Лаптев смотрел на свои наручные с крупными цифрами часы. Нервно бегала по кругу маленькая секундная стрелка, подталкивая большую, минутную. В такт механизму часов стучало сердце Лаптева. С обеих сторон прекратилось всякое движение. До назначенного егерями срока выполнения ультиматума оставалось пять минут, когда Лаптев скомандовал:
— Всем — в укрытие, кроме пулеметчиков.
Больше всего Лаптев опасался сейчас тяжелых ранений. Не было перевязочного материала, не хватало повозок. А если придется бросать обоз, то кто понесет раненых? Поэтому он и принял рискованное решение — отвести на время артиллерийского обстрела всех в пещеру. Едва, задыхаясь от бега, бойцы достигли старой каменоломни, как мертвая тишина, воцарившаяся в ущелье, с грохотом раскололась. Фашисты открыли ураганный огонь из минометов и горных гаубиц.
«Только бы не упустить момента, не дать гитлеровцам ворваться на площадку», — думал военврач, вслушиваясь в звуки артналета, стараясь определить, что творилось на дороге. И вдруг все смолкло. Несколько бойцов бросилось наружу.
— Назад! — закричал на них Оскольцев. — Назад! Сейчас снова откроют огонь.
Однако двое красноармейцев уже выбежали из каменоломни и тотчас упали, срезанные осколками. Егеря, выдержав паузу, продолжали артобстрел. Лаптев подполз к упавшим. Один был убит, другой ранен в ногу. Втащив красноармейца в каменоломню, военврач наложил жгут и, найдя у раненого индивидуальный пакет, сделал ему перевязку.
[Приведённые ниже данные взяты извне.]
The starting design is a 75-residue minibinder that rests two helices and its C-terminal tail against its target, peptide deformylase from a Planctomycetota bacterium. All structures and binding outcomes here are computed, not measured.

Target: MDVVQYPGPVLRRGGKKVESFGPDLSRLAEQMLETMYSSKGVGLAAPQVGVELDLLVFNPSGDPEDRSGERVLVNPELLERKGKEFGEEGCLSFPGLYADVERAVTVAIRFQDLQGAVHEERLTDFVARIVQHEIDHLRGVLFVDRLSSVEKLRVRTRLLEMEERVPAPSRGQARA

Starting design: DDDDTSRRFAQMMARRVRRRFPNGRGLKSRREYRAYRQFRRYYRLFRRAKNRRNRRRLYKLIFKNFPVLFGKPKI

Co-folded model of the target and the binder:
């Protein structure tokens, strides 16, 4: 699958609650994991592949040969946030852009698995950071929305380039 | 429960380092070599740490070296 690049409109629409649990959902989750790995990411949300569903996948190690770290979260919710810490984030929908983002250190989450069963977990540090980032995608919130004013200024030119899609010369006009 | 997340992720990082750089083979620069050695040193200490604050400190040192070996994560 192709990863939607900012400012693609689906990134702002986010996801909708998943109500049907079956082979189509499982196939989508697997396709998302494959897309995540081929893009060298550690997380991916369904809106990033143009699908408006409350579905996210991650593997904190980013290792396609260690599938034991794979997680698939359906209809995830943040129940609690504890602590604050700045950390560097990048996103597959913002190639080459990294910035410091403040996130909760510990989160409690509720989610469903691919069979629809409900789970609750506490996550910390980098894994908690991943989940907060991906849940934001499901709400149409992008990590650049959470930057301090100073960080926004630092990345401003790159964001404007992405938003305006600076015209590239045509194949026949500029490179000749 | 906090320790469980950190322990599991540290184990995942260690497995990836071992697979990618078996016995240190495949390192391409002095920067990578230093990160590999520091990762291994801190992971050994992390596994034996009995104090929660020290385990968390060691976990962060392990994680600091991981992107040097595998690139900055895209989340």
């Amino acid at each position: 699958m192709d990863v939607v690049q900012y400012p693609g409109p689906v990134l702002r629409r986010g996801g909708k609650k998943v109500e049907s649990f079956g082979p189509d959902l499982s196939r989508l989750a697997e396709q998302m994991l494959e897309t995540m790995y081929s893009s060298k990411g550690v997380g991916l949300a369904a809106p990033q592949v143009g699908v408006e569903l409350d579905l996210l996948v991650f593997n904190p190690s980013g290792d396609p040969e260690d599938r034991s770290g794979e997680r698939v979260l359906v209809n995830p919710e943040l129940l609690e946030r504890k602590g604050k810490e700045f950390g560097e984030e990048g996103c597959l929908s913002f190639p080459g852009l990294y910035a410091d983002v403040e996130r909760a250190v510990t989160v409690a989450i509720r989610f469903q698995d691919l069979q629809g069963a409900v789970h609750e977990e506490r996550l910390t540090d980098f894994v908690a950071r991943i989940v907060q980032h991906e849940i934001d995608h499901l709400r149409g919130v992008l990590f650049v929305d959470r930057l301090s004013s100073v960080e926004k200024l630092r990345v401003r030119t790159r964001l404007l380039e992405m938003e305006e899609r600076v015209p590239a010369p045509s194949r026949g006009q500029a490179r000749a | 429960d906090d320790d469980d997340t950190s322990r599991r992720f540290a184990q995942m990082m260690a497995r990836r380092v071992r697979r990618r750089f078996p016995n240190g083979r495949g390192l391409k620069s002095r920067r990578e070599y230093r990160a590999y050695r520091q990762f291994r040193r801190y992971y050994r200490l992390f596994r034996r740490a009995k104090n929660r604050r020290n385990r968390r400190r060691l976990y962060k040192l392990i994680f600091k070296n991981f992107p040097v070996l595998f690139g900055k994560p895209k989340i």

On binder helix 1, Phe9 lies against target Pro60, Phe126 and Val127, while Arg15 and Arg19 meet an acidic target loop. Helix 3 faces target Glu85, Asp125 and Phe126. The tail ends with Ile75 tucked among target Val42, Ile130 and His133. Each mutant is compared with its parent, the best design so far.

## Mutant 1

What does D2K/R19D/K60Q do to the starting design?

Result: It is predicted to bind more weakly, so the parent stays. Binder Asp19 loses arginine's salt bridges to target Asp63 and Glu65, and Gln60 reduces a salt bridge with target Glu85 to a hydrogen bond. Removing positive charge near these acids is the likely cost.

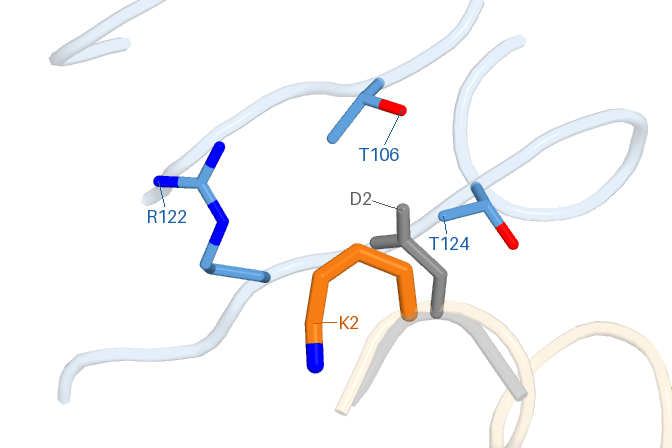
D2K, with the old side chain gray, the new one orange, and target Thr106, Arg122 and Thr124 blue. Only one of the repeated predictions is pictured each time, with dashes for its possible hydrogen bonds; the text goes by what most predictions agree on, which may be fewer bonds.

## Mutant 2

В это время застучали пулеметы Дегтярева.
— Вот теперь можно и вперед, — сказал сержант.
Лаптеву показалось, что Оскольцев перекрестился.
— Вам лучше, товарищ военврач, остаться здесь.
— Нет, — берясь за ремень автомата, ответил Лаптев. — Пошли, товарищи.
Бежали, огибая воронки и нагромождения камней, судорожными глотками вдыхая насыщенный влагой воздух. Мягкий рыхлый снег гирями нависал на кирзовых сапогах и тяжелых кованых ботинках. В крике застыл широко раскрытый рот сержанта Оскольцева. Лаптев не слышал, что он кричал, да и вряд ли кто другой мог разобрать это, но все были охвачены единым порывом: успеть добежать, опередить атаку егерей. На подходе к оборонительному рубежу длинные пулеметные трассы положили бойцов на землю. Пули со свистом прошли над головами, никого, впрочем, не задев. Оскольцев приподнял голову, махнул рукой.
До укреплений добрались ползком. И вовремя. Одна из штурмовых групп егерей, карабкаясь по заснеженному склону, уже вплотную подошла к укреплениям. Ее смяли короткими очередями, сбили прикладами. На Лаптева наскочил широкоплечий, тонкий в поясе егерь. На его головном уборе белел, похожий на ромашку, цветок эдельвейс. Немец занес над Лаптевым нож, но тот, отклонившись в сторону, ударил стрелка стволом автомата в солнечное сплетение. Гитлеровец согнулся и покатился вниз. Зная, что уставшим, ослабленным бойцам не выдержать рукопашного боя с подходившими другими группами егерей, Лаптев отвел разгоряченных красноармейцев за укрепления. На помощь им бежали моряки старшины Буряка.
Вторую цепь наступавших срезали пулеметным и автоматным огнем. Огненные трассы пересекались, словно шелковые нити на ткацком станке. Однако егеря продолжали атаковать горстку измученных, израненных бойцов. Даже не попадая, пули неприятеля наносили серьезный ущерб. Они высекали из камней тысячи острых осколков, которые кровавили лица, калечили пальцы, слепили глаза. Только тогда, когда пулеметчики по команде Лаптева поднялись на выступ и оттуда открыли по гитлеровцам точный огонь, егеря стали закапываться в снег.